● **The problem**
Restate the entries below exactly. Images are not part of the copy.

● **Source records**
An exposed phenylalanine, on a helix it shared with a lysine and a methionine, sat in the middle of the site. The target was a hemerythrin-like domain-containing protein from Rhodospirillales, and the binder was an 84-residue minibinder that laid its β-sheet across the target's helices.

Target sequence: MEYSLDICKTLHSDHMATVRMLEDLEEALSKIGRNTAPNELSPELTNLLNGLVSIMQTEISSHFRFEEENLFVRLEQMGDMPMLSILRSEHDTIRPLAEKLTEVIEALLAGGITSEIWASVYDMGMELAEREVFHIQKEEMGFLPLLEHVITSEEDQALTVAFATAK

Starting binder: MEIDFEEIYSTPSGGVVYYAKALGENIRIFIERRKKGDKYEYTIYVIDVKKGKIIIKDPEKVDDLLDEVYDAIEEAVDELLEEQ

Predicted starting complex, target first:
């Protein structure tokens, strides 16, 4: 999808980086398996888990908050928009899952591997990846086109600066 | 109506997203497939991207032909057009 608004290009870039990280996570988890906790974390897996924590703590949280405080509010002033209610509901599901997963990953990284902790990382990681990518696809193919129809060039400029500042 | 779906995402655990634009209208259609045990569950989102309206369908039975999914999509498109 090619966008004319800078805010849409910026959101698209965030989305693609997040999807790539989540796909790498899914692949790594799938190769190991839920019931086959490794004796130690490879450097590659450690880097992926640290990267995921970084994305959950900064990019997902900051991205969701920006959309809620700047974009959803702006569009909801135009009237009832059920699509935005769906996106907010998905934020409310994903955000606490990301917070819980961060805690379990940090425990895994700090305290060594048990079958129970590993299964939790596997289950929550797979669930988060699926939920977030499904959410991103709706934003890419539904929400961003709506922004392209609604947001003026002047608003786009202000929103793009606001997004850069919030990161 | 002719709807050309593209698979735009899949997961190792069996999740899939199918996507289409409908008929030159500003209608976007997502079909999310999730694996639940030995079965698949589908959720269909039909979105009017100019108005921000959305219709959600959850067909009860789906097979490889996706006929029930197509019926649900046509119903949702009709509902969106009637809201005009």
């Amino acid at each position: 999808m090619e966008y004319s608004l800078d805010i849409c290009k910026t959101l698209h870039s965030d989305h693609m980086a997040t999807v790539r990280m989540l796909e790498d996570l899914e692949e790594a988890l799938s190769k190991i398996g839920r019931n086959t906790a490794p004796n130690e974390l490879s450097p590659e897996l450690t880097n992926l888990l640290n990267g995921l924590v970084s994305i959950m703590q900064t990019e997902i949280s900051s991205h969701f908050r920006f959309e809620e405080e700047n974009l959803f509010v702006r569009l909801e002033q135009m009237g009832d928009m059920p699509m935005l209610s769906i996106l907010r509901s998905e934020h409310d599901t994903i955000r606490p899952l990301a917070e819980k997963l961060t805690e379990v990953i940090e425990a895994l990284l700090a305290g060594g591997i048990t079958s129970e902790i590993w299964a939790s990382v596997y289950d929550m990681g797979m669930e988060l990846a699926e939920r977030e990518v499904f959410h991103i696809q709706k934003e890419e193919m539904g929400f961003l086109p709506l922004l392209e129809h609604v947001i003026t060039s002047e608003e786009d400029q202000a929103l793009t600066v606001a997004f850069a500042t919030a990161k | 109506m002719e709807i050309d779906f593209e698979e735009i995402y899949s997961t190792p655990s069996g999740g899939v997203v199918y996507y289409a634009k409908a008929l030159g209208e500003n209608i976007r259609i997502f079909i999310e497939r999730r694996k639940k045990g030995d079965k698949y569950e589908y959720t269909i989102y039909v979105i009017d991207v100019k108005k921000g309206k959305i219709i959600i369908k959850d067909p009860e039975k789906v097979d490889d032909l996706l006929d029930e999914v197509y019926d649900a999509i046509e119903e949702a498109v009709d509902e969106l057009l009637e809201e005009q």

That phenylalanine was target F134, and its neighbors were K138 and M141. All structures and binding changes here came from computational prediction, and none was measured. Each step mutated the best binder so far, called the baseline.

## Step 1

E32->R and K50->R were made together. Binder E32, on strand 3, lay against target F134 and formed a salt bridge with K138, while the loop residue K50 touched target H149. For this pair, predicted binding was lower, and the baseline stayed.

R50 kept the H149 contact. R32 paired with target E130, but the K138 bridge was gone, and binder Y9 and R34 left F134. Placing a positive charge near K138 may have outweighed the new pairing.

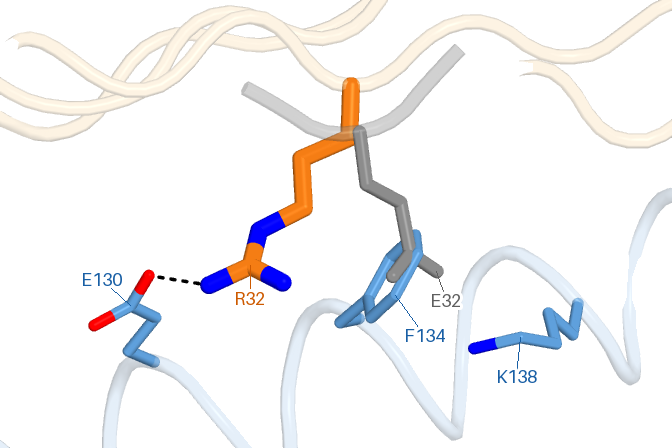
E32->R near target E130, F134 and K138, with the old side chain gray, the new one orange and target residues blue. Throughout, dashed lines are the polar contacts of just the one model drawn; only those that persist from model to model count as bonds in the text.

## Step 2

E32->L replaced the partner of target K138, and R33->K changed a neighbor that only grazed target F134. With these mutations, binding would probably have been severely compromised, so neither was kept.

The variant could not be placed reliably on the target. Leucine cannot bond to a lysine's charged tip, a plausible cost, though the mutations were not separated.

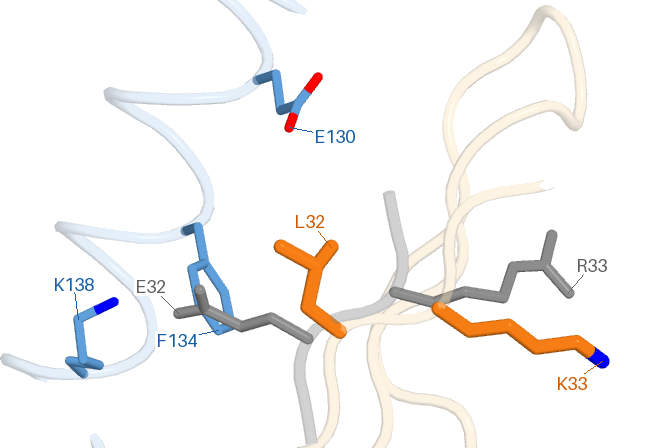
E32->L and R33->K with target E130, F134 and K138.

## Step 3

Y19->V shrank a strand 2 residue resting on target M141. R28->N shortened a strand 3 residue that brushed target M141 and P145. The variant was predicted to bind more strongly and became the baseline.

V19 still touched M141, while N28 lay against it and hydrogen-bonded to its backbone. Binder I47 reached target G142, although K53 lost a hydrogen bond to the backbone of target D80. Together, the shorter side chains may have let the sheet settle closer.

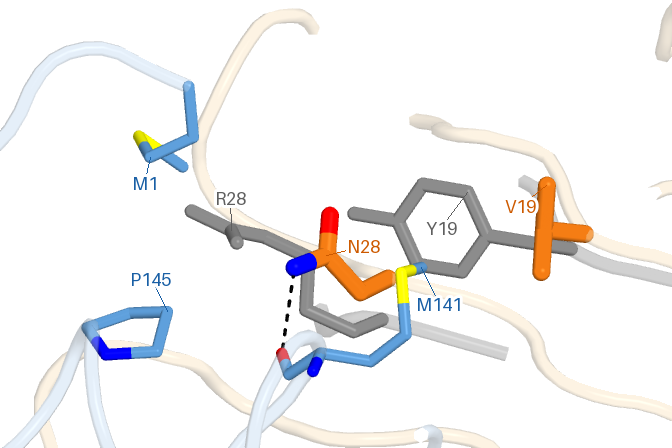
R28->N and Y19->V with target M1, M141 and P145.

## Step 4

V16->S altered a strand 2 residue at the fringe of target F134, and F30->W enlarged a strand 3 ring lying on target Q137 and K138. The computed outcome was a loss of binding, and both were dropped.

● **Task answer**
An exposed phenylalanine, on a helix it shared with a lysine and a methionine, sat in the middle of the site. The target was a hemerythrin-like domain-containing protein from Rhodospirillales, and the binder was an 84-residue minibinder that laid its β-sheet across the target's helices.

Target sequence: MEYSLDICKTLHSDHMATVRMLEDLEEALSKIGRNTAPNELSPELTNLLNGLVSIMQTEISSHFRFEEENLFVRLEQMGDMPMLSILRSEHDTIRPLAEKLTEVIEALLAGGITSEIWASVYDMGMELAEREVFHIQKEEMGFLPLLEHVITSEEDQALTVAFATAK

Starting binder: MEIDFEEIYSTPSGGVVYYAKALGENIRIFIERRKKGDKYEYTIYVIDVKKGKIIIKDPEKVDDLLDEVYDAIEEAVDELLEEQ

Predicted starting complex, target first:
């Protein structure tokens, strides 16, 4: 999808980086398996888990908050928009899952591997990846086109600066 | 109506997203497939991207032909057009 608004290009870039990280996570988890906790974390897996924590703590949280405080509010002033209610509901599901997963990953990284902790990382990681990518696809193919129809060039400029500042 | 779906995402655990634009209208259609045990569950989102309206369908039975999914999509498109 090619966008004319800078805010849409910026959101698209965030989305693609997040999807790539989540796909790498899914692949790594799938190769190991839920019931086959490794004796130690490879450097590659450690880097992926640290990267995921970084994305959950900064990019997902900051991205969701920006959309809620700047974009959803702006569009909801135009009237009832059920699509935005769906996106907010998905934020409310994903955000606490990301917070819980961060805690379990940090425990895994700090305290060594048990079958129970590993299964939790596997289950929550797979669930988060699926939920977030499904959410991103709706934003890419539904929400961003709506922004392209609604947001003026002047608003786009202000929103793009606001997004850069919030990161 | 002719709807050309593209698979735009899949997961190792069996999740899939199918996507289409409908008929030159500003209608976007997502079909999310999730694996639940030995079965698949589908959720269909039909979105009017100019108005921000959305219709959600959850067909009860789906097979490889996706006929029930197509019926649900046509119903949702009709509902969106009637809201005009």
């Amino acid at each position: 999808m090619e966008y004319s608004l800078d805010i849409c290009k910026t959101l698209h870039s965030d989305h693609m980086a997040t999807v790539r990280m989540l796909e790498d996570l899914e692949e790594a988890l799938s190769k190991i398996g839920r019931n086959t906790a490794p004796n130690e974390l490879s450097p590659e897996l450690t880097n992926l888990l640290n990267g995921l924590v970084s994305i959950m703590q900064t990019e997902i949280s900051s991205h969701f908050r920006f959309e809620e405080e700047n974009l959803f509010v702006r569009l909801e002033q135009m009237g009832d928009m059920p699509m935005l209610s769906i996106l907010r509901s998905e934020h409310d599901t994903i955000r606490p899952l990301a917070e819980k997963l961060t805690e379990v990953i940090e425990a895994l990284l700090a305290g060594g591997i048990t079958s129970e902790i590993w299964a939790s990382v596997y289950d929550m990681g797979m669930e988060l990846a699926e939920r977030e990518v499904f959410h991103i696809q709706k934003e890419e193919m539904g929400f961003l086109p709506l922004l392209e129809h609604v947001i003026t060039s002047e608003e786009d400029q202000a929103l793009t600066v606001a997004f850069a500042t919030a990161k | 109506m002719e709807i050309d779906f593209e698979e735009i995402y899949s997961t190792p655990s069996g999740g899939v997203v199918y996507y289409a634009k409908a008929l030159g209208e500003n209608i976007r259609i997502f079909i999310e497939r999730r694996k639940k045990g030995d079965k698949y569950e589908y959720t269909i989102y039909v979105i009017d991207v100019k108005k921000g309206k959305i219709i959600i369908k959850d067909p009860e039975k789906v097979d490889d032909l996706l006929d029930e999914v197509y019926d649900a999509i046509e119903e949702a498109v009709d509902e969106l057009l009637e809201e005009q």

That phenylalanine was target F134, and its neighbors were K138 and M141. All structures and binding changes here came from computational prediction, and none was measured. Each step mutated the best binder so far, called the baseline.

## Step 1

E32->R and K50->R were made together. Binder E32, on strand 3, lay against target F134 and formed a salt bridge with K138, while the loop residue K50 touched target H149. For this pair, predicted binding was lower, and the baseline stayed.

R50 kept the H149 contact. R32 paired with target E130, but the K138 bridge was gone, and binder Y9 and R34 left F134. Placing a positive charge near K138 may have outweighed the new pairing.

E32->R near target E130, F134 and K138, with the old side chain gray, the new one orange and target residues blue. Throughout, dashed lines are the polar contacts of just the one model drawn; only those that persist from model to model count as bonds in the text.

## Step 2

E32->L replaced the partner of target K138, and R33->K changed a neighbor that only grazed target F134. With these mutations, binding would probably have been severely compromised, so neither was kept.

The variant could not be placed reliably on the target. Leucine cannot bond to a lysine's charged tip, a plausible cost, though the mutations were not separated.

E32->L and R33->K with target E130, F134 and K138.

## Step 3

Y19->V shrank a strand 2 residue resting on target M141. R28->N shortened a strand 3 residue that brushed target M141 and P145. The variant was predicted to bind more strongly and became the baseline.

V19 still touched M141, while N28 lay against it and hydrogen-bonded to its backbone. Binder I47 reached target G142, although K53 lost a hydrogen bond to the backbone of target D80. Together, the shorter side chains may have let the sheet settle closer.

R28->N and Y19->V with target M1, M141 and P145.

## Step 4

V16->S altered a strand 2 residue at the fringe of target F134, and F30->W enlarged a strand 3 ring lying on target Q137 and K138. The computed outcome was a loss of binding, and both were dropped.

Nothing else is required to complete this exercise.